» EXERCISE BRIEF
Print exactly those lines that run from the beginning of the data to the line bearing "A model of the", inclusive.

Stored entries

'''

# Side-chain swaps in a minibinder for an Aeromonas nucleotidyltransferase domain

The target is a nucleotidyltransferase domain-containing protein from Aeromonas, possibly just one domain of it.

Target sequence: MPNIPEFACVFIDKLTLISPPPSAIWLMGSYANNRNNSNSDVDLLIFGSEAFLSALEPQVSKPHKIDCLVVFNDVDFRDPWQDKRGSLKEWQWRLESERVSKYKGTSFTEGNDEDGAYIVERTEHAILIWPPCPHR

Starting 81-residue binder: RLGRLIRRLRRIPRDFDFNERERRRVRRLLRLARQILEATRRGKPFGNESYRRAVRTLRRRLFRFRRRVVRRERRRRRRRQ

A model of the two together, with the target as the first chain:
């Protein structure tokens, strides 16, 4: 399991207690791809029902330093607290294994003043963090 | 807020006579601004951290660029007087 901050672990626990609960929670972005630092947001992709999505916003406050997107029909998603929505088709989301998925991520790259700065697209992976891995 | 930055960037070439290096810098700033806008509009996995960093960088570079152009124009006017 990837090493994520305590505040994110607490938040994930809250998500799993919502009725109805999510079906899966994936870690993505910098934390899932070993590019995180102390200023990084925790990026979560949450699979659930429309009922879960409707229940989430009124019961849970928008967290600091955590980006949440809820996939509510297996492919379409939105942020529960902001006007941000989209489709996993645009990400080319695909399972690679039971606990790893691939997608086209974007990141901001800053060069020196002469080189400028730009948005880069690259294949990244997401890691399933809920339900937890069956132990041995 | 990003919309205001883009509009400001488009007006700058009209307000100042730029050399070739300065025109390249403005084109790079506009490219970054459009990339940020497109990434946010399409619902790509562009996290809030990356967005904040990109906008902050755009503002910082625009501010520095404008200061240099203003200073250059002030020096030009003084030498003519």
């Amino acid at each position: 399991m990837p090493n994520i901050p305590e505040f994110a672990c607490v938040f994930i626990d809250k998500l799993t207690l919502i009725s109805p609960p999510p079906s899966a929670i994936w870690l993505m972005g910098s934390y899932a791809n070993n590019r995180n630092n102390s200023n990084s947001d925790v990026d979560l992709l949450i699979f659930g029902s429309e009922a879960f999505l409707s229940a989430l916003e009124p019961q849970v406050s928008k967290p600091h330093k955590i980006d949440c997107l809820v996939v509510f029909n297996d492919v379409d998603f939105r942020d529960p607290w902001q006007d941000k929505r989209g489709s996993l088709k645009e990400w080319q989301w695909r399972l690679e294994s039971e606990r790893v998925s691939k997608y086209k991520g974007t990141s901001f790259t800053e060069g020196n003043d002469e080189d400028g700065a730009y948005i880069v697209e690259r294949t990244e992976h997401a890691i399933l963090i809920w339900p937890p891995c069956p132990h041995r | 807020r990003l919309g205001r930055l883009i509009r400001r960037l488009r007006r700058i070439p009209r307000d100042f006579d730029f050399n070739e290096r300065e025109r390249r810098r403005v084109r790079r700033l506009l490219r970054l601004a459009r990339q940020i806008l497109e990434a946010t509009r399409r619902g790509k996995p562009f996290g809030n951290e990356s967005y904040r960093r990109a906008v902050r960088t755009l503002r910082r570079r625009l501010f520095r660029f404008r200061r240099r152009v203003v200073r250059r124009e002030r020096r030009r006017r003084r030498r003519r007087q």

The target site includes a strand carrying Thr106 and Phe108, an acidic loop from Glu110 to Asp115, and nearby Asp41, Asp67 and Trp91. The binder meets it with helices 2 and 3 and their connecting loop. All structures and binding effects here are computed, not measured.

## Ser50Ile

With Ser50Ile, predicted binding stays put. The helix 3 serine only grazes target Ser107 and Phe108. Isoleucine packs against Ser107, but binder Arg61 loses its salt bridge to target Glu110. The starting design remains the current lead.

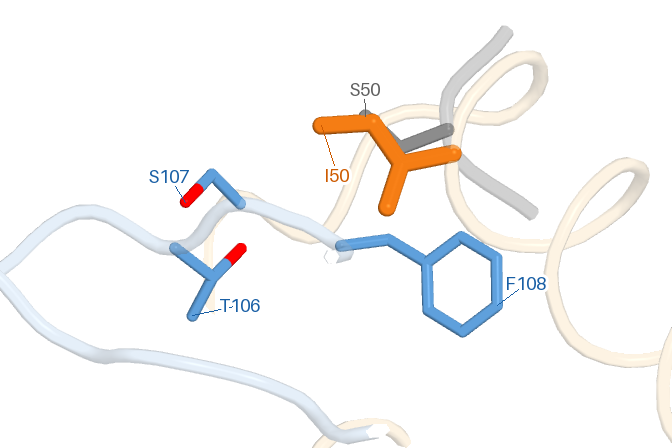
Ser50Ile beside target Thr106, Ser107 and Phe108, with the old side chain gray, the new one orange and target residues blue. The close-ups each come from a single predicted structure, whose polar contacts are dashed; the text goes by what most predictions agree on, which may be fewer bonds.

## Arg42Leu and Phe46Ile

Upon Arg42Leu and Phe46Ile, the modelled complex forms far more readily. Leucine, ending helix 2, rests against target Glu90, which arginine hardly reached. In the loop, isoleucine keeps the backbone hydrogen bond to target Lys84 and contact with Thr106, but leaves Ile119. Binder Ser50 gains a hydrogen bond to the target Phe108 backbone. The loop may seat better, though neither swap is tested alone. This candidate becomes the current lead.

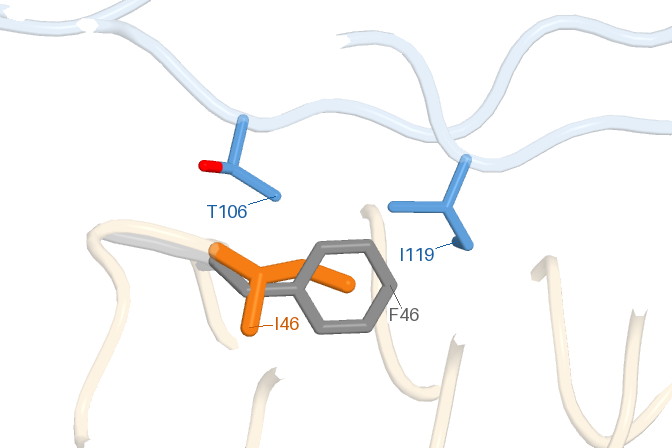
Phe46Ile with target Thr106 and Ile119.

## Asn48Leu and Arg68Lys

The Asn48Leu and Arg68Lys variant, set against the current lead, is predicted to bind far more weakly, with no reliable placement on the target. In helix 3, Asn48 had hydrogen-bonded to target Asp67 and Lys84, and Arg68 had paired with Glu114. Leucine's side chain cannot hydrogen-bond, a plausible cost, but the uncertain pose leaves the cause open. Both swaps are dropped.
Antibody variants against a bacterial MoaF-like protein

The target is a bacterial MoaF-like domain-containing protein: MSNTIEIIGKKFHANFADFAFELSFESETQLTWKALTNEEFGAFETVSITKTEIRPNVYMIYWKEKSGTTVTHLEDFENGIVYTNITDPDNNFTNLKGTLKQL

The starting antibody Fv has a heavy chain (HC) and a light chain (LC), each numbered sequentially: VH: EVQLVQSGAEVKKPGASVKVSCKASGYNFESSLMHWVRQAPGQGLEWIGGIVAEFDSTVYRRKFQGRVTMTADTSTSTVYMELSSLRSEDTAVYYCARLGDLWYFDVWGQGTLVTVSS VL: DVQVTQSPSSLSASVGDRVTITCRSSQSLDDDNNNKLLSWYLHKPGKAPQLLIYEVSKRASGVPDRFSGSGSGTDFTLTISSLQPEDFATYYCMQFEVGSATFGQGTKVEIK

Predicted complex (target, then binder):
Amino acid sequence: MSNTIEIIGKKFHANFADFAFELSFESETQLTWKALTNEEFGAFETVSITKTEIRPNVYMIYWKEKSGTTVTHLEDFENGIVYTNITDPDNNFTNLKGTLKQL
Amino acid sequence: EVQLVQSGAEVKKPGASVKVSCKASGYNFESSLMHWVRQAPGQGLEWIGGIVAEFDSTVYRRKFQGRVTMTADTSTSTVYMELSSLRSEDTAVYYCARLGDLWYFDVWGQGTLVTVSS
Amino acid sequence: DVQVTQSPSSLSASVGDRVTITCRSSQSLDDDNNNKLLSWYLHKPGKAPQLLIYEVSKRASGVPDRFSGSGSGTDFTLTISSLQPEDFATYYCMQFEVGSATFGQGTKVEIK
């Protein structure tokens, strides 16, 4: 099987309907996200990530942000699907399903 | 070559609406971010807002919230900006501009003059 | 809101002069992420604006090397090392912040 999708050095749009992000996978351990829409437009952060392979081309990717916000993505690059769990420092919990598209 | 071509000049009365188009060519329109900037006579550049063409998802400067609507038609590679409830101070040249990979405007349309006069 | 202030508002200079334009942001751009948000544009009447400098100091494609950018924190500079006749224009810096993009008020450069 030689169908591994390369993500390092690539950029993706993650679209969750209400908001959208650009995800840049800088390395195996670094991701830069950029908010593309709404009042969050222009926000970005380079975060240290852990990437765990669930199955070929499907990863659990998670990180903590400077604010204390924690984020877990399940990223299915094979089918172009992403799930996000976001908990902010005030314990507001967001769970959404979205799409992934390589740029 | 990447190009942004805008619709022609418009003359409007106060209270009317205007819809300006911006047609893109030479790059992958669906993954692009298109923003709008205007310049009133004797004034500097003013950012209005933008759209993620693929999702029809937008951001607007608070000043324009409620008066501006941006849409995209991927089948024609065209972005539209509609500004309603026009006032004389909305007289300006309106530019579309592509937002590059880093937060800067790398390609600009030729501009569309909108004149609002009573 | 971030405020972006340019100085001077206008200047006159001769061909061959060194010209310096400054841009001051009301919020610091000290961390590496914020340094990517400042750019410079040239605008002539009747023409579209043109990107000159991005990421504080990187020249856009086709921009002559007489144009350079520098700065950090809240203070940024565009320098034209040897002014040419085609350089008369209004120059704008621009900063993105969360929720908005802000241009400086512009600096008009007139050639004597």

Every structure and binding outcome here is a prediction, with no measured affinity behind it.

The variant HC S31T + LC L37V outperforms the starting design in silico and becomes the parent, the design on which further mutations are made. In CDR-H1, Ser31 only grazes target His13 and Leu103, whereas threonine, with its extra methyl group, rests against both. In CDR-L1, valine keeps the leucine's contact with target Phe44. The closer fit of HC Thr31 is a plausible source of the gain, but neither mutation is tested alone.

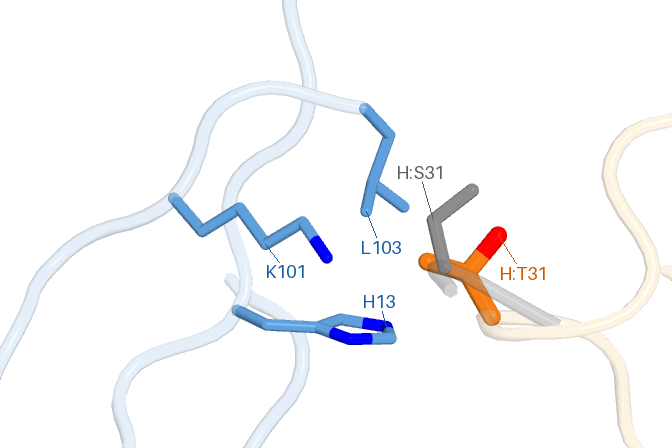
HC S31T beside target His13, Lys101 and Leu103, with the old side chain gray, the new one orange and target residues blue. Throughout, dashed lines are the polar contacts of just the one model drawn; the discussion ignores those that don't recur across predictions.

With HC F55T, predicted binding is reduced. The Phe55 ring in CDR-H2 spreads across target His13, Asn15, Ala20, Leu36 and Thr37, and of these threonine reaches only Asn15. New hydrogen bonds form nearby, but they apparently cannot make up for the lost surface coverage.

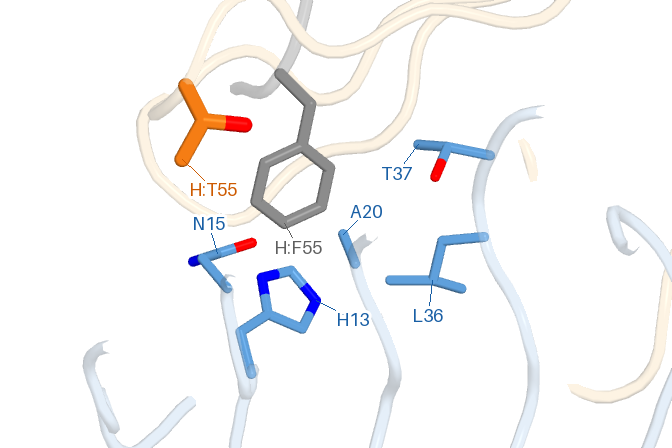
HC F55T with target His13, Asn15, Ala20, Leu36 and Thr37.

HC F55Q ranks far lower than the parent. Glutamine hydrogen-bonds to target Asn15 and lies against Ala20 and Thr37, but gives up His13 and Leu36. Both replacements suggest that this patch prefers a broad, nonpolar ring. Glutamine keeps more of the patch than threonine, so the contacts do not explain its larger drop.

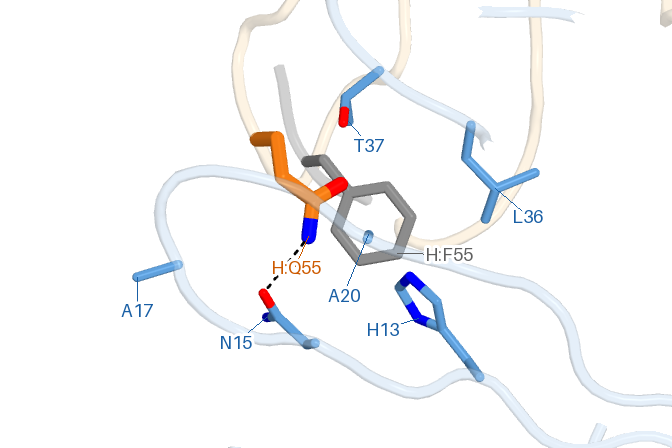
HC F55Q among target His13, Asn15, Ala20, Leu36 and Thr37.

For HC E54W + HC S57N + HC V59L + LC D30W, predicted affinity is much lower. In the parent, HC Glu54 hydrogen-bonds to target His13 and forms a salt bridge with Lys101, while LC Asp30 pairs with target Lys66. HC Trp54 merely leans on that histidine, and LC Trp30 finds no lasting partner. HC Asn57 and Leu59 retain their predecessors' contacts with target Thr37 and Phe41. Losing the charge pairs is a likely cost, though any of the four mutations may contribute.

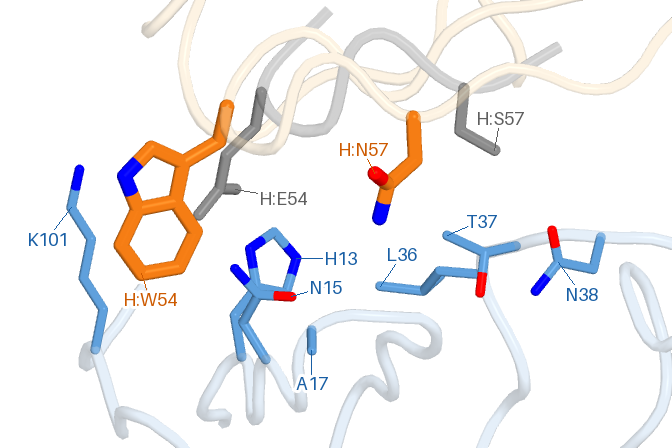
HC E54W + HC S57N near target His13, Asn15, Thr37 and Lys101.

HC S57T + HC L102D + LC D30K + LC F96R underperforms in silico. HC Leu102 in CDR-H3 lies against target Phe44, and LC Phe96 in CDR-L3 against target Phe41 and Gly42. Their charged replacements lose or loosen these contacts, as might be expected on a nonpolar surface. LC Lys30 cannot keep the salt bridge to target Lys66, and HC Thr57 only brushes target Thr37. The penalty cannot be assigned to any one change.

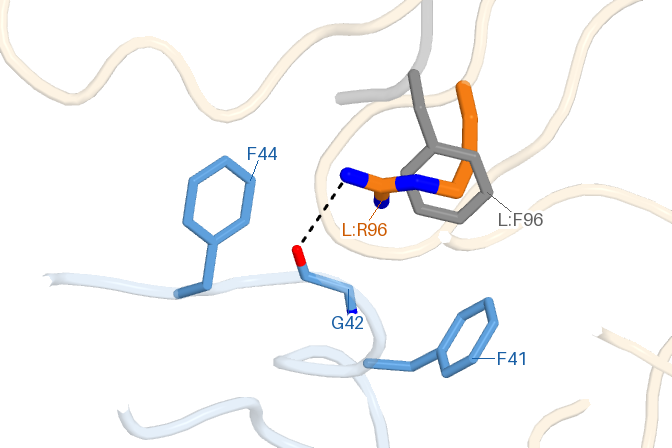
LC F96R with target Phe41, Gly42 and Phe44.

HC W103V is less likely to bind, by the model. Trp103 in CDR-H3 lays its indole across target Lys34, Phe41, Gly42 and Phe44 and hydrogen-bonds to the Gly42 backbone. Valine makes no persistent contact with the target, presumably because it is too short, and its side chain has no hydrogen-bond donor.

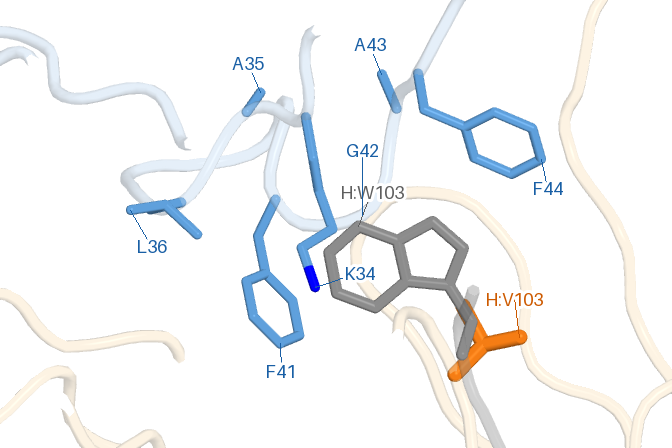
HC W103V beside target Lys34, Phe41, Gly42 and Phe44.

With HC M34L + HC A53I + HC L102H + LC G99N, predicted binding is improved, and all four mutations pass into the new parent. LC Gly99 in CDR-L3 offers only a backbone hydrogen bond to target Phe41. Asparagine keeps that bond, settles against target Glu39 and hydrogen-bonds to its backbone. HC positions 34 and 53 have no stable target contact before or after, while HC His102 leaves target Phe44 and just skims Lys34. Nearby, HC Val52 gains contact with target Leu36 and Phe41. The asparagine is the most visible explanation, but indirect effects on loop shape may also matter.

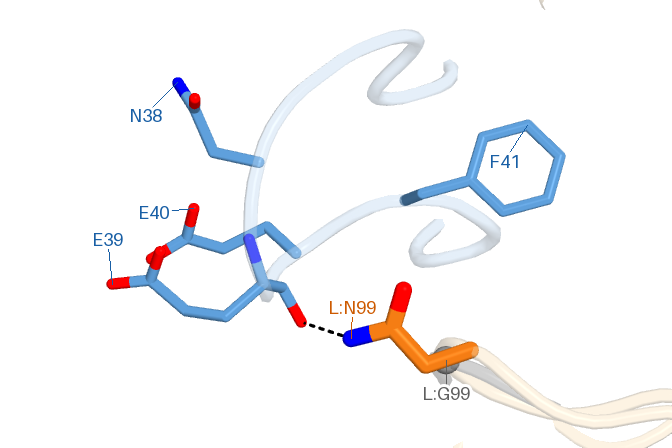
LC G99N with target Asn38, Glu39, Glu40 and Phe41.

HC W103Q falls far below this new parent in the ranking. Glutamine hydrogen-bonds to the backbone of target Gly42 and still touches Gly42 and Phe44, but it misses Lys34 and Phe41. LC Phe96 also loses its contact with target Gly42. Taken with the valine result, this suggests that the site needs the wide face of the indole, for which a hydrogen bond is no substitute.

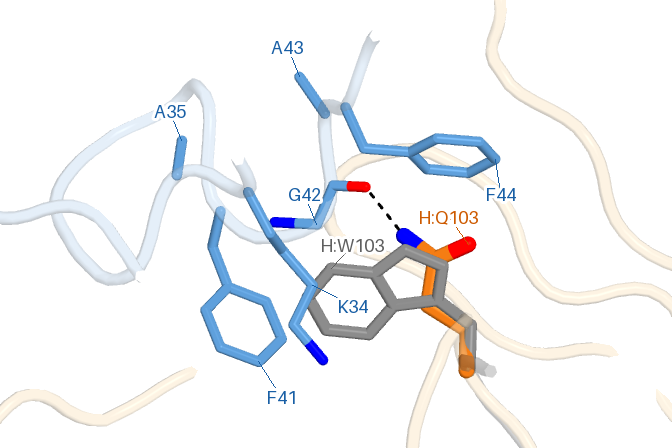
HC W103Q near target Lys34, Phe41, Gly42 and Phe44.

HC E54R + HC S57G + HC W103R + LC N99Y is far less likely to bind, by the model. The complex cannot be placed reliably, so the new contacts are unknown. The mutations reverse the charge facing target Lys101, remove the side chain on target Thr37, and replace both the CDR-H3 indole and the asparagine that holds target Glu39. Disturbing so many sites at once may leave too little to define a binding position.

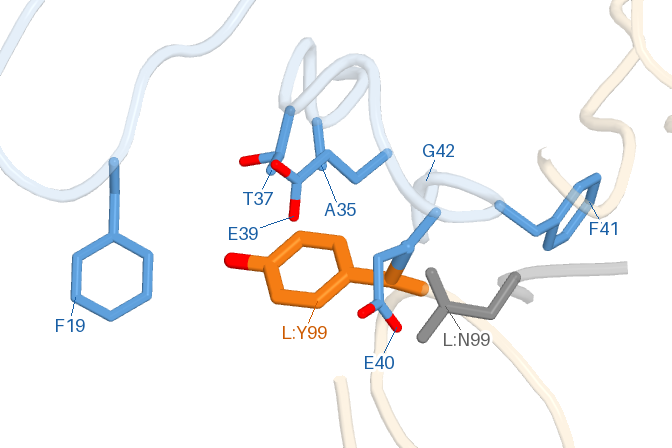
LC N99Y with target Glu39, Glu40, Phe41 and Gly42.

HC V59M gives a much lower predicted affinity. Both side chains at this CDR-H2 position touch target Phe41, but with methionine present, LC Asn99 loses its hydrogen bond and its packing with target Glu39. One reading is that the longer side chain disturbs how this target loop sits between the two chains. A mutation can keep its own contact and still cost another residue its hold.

'''

» REPLY TO THE EXERCISE
# Side-chain swaps in a minibinder for an Aeromonas nucleotidyltransferase domain

The target is a nucleotidyltransferase domain-containing protein from Aeromonas, possibly just one domain of it.

Target sequence: MPNIPEFACVFIDKLTLISPPPSAIWLMGSYANNRNNSNSDVDLLIFGSEAFLSALEPQVSKPHKIDCLVVFNDVDFRDPWQDKRGSLKEWQWRLESERVSKYKGTSFTEGNDEDGAYIVERTEHAILIWPPCPHR

Starting 81-residue binder: RLGRLIRRLRRIPRDFDFNERERRRVRRLLRLARQILEATRRGKPFGNESYRRAVRTLRRRLFRFRRRVVRRERRRRRRRQ

A model of the two together, with the target as the first chain:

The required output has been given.